In October 1929 the stock market crashed, wiping out 40 percent of the paper values of common stock and triggering a worldwide depression. By 1933 the value of stock on the New York Stock Exchange was less than a fifth of what it had been in 1929. Business houses closed their doors, factories shut down and banks failed. Farm income fell some 50 percent. By 1932 approximately one out of every four Americans was unemployed. The core of the problem was the immense disparity between the country’s productive capacity and the ability of people to consume. Great innovations in productive techniques during and after the war raised the output of industry beyond the purchasing capacity of U.S. farmers and wage earners.

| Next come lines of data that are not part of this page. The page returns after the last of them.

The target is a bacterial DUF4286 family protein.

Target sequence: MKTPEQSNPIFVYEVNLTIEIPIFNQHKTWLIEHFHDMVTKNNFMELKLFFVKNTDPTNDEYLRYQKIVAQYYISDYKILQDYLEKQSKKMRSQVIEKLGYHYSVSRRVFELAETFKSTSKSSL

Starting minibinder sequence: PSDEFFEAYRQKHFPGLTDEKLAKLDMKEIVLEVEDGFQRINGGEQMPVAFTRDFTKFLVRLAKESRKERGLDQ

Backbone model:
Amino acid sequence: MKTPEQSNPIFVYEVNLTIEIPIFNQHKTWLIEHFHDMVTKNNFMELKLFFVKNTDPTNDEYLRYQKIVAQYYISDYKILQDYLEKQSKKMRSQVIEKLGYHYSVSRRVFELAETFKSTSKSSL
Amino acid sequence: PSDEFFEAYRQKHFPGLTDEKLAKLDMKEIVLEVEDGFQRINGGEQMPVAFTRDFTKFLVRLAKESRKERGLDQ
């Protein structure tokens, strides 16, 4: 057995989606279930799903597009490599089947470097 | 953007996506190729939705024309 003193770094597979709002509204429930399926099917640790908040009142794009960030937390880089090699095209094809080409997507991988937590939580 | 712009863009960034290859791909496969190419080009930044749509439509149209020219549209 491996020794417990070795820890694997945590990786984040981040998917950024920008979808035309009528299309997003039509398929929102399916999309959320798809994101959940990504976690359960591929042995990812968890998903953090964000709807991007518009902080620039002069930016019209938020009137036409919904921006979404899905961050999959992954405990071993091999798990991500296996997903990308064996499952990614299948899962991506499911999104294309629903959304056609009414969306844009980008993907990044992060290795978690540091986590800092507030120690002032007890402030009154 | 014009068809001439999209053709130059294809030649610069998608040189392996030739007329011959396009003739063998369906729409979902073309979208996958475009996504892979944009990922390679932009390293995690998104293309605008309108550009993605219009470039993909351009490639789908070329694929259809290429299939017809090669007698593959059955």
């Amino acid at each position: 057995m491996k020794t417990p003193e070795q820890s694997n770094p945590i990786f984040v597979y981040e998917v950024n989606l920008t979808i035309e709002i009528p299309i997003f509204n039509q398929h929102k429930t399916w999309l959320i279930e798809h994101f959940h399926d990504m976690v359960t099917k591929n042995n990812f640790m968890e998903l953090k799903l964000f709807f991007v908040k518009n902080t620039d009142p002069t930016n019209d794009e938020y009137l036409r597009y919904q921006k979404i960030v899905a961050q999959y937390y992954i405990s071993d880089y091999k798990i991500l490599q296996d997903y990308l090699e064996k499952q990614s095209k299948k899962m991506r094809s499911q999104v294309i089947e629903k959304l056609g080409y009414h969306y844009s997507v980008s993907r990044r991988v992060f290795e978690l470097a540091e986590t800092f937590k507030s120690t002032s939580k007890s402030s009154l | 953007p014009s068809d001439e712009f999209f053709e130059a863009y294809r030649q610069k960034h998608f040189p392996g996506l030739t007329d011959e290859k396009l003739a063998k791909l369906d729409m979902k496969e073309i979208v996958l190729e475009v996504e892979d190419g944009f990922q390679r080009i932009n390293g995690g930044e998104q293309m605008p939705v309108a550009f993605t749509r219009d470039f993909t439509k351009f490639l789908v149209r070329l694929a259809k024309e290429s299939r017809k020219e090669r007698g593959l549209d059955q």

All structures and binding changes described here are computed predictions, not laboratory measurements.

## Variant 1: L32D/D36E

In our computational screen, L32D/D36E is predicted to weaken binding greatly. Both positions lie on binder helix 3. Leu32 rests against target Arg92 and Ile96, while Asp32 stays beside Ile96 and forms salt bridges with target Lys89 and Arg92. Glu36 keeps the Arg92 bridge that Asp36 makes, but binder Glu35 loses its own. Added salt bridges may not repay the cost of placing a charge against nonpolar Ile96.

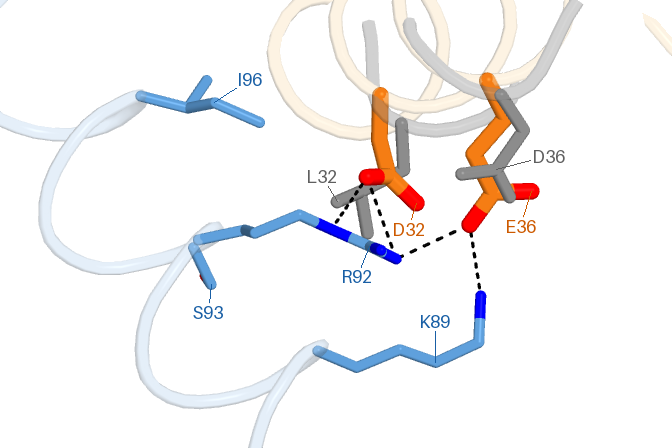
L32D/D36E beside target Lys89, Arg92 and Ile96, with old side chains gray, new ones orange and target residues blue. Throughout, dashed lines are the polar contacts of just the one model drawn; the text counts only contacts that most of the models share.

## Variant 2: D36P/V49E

The presidential campaign of 1932 was chiefly a debate over the causes and possible remedies of the Great Depression. The Republican Herbert Hoover planned to depend largely on natural processes of recovery, while the Democrat Franklin D. Roosevelt was prepared to use the federal government’s authority for bold experimental remedies. Roosevelt was elected president on the platform of a “New Deal” for the American people.

In a certain sense, it is fair to say that the New Deal merely introduced types of social and economic reform familiar to many Europeans for more than a generation. What was truly novel about the New Deal, however, was the speed with which it accomplished what previously had taken generations. Within three months, Roosevelt enacted a number of laws to help the economy recover. New jobs were created by undertaking the construction of roads, bridges, airports, parks and public buildings. The Agricultural Adjustment Act (AAA) passed by Congress in 1933 to provide economic relief to farmers, helped increase farm income. But throughout the 1930s, and in particularly from 1935 to 1938, a severe drought hit the Great Plains states and violent wind and dust storms ravaged the plains in what became known as the “Dust Bowl.”

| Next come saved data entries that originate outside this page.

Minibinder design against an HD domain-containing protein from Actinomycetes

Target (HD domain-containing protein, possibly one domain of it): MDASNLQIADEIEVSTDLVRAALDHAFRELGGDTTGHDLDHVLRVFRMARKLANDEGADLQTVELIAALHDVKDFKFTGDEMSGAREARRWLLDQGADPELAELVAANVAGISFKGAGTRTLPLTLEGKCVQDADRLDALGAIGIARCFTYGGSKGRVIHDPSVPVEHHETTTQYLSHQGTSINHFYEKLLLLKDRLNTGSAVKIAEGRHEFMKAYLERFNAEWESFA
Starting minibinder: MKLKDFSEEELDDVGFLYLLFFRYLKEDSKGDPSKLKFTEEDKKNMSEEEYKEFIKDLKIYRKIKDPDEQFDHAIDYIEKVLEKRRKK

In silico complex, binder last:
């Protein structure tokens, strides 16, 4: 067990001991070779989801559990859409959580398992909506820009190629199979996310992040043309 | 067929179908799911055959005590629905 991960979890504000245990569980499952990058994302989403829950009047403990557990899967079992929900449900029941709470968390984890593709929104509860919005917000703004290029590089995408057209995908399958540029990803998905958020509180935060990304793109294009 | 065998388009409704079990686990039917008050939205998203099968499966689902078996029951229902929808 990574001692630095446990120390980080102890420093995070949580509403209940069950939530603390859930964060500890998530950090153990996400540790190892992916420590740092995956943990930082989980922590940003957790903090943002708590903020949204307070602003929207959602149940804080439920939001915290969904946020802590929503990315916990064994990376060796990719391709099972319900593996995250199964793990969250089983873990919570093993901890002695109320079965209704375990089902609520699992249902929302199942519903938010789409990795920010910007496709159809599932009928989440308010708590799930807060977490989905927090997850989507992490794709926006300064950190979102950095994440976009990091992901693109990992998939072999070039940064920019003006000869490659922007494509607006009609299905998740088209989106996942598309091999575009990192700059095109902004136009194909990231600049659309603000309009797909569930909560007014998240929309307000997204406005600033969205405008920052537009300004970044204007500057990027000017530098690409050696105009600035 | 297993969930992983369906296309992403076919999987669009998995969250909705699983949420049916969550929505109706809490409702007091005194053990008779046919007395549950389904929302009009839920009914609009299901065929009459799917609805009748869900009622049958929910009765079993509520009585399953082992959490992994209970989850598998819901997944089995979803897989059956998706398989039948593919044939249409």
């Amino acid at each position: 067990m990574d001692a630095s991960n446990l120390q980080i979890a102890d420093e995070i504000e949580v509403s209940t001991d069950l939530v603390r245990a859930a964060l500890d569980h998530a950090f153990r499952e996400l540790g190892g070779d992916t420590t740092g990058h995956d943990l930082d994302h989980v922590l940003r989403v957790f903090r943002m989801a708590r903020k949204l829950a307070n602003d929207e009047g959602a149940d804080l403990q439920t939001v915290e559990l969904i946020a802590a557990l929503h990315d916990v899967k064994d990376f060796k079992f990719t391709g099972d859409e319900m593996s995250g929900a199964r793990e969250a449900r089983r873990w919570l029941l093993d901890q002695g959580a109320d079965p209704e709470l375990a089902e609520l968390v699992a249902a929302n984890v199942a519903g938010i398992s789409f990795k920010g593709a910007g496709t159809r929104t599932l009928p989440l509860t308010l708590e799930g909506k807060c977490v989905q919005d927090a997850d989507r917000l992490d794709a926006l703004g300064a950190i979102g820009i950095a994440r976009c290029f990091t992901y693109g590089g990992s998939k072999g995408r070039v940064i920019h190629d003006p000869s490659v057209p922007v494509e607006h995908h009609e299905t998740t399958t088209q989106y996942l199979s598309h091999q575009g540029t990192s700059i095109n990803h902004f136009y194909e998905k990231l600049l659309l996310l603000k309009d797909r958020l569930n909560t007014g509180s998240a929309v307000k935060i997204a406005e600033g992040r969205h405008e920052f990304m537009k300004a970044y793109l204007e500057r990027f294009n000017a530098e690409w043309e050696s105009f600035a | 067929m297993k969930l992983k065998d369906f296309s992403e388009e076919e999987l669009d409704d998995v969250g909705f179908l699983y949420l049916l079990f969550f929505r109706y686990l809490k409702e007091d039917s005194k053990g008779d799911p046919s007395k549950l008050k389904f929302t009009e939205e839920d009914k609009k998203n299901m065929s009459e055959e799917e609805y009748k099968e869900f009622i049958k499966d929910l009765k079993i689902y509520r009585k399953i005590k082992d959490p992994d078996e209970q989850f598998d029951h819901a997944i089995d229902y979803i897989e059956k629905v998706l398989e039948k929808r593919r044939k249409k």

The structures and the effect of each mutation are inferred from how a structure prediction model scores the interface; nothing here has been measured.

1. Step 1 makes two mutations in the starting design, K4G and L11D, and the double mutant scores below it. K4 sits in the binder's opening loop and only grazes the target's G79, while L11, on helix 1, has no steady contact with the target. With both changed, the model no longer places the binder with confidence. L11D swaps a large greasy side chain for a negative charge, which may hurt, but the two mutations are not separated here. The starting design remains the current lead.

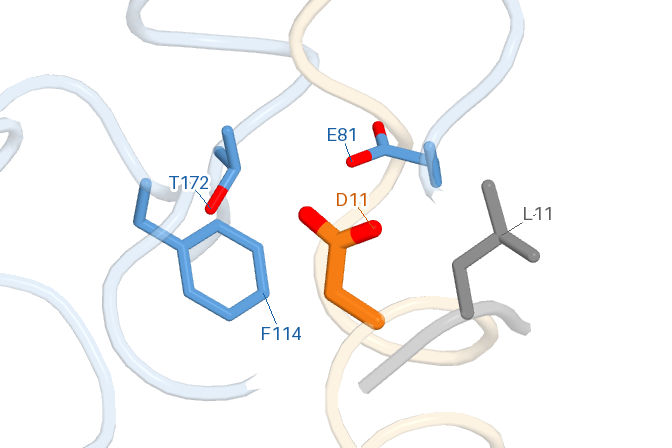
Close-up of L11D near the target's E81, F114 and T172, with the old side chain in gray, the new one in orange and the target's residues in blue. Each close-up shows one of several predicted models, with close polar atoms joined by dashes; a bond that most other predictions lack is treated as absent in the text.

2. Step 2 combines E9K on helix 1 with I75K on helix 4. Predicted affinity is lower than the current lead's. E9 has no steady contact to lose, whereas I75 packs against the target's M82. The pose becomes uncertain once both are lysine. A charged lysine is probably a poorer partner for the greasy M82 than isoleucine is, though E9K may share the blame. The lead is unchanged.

The New Deal sponsored a remarkable series of legislative initiatives and achieved significant increases in production and prices — but it did not bring an end to the Depression. In the face of pressures from left and right, President Roosevelt backed a new set of economic and social measures (Second New Deal), among them measures to fight poverty, to counter unemployment with work and to provide a social safety net. The Works Progress Administration (WPA), the principal relief agency of the so-called second New Deal, was an attempt to provide work rather than welfare.

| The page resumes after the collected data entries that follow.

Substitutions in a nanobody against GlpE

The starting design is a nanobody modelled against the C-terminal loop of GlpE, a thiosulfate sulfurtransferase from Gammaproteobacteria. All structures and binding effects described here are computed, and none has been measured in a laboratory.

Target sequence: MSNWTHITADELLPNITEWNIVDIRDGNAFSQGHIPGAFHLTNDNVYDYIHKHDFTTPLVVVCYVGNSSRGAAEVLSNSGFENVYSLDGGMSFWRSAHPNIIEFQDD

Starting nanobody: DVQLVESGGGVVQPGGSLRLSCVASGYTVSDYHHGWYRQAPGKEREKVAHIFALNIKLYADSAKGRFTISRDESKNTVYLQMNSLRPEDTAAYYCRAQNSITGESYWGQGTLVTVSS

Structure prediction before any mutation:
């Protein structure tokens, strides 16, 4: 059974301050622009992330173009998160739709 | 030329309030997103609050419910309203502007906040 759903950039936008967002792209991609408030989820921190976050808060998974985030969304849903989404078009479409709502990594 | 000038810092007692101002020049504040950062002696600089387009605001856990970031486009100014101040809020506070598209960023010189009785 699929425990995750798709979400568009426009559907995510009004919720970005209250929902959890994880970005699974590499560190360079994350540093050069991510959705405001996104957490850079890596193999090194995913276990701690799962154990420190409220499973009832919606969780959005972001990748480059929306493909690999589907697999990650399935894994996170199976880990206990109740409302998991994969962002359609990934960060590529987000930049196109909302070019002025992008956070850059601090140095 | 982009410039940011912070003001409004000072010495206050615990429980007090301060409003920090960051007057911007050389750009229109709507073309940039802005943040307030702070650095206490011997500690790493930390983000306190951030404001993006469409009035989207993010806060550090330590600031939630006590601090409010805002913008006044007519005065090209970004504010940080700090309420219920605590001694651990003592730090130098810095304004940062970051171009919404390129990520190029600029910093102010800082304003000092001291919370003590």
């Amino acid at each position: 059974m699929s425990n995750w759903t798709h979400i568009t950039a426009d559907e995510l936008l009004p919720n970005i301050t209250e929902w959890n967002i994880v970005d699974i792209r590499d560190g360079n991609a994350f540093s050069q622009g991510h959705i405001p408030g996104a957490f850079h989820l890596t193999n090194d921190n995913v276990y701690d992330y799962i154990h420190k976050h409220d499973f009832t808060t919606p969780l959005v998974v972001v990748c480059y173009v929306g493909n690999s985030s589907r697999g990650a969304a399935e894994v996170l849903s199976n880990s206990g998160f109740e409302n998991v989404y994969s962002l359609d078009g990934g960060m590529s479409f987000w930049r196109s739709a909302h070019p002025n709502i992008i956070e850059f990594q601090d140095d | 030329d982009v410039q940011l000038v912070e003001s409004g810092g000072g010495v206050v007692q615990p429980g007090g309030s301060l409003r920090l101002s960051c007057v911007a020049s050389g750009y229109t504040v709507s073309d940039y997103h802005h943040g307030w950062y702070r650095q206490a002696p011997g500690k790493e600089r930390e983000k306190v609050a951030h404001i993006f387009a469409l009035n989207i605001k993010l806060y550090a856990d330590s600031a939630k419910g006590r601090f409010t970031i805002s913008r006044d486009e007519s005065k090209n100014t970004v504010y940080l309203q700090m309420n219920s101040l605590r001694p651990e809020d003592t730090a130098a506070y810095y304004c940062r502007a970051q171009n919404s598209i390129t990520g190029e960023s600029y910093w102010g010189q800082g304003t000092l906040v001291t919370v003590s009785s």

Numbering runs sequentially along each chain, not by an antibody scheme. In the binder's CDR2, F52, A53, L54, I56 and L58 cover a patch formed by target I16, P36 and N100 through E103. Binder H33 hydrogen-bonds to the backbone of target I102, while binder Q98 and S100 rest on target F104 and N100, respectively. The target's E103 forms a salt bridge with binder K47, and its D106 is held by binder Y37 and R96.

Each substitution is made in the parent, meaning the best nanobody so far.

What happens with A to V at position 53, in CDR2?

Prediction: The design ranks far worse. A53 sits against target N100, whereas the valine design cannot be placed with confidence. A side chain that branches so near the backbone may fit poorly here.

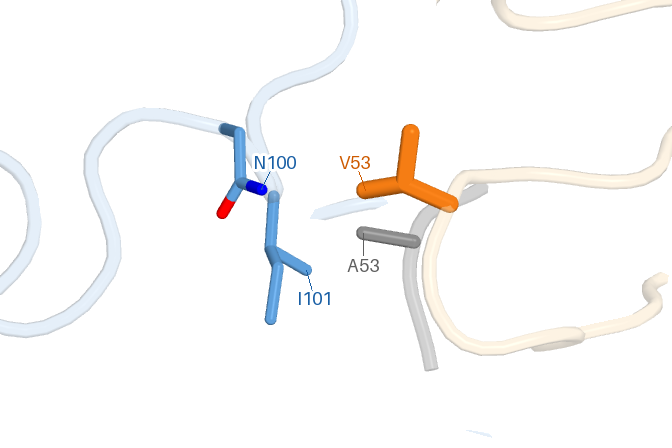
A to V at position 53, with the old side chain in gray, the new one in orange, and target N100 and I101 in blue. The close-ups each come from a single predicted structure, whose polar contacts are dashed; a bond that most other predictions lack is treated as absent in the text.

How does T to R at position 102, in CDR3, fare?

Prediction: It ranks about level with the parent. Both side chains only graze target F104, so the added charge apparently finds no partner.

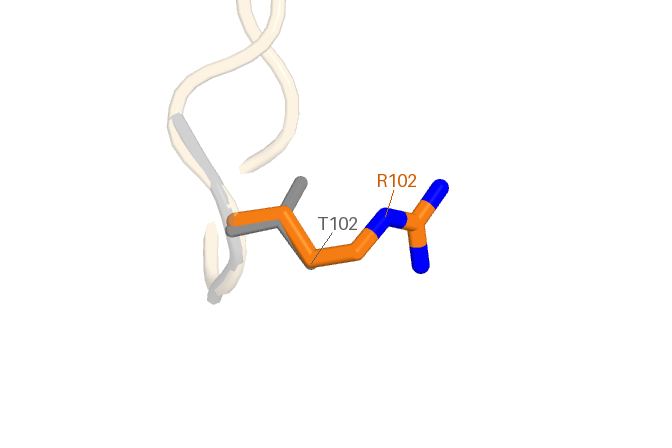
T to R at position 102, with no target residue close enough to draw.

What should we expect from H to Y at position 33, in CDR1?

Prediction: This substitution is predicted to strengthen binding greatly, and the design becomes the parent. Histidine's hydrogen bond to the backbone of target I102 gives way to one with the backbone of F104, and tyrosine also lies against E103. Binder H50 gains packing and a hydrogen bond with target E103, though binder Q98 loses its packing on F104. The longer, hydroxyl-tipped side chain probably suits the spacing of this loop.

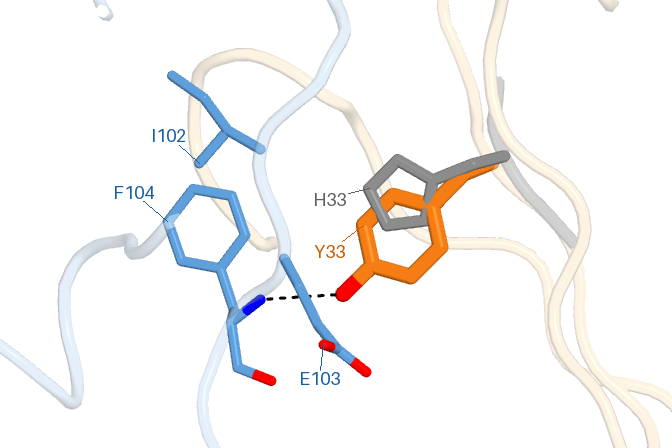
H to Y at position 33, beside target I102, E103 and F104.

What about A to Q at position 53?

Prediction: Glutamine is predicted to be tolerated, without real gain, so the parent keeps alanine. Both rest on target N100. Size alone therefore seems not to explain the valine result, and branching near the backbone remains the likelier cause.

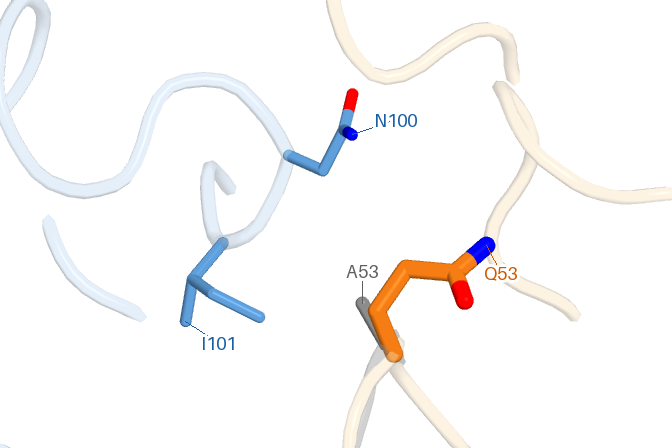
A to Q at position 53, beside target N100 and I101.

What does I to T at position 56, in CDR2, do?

Buildings, roads, airports and schools were constructed. Actors, painters, musicians and writers were employed through the Federal Theater Project, the Federal Art Project and the Federal Writers Project. But the New Deal’s cornerstone was the Social Security Act of 1935. It created a system of insurance for the aged, unemployed and disabled based on employer and employee contributions. In 1936, Roosevelt won an even more decisive victory than in 1932.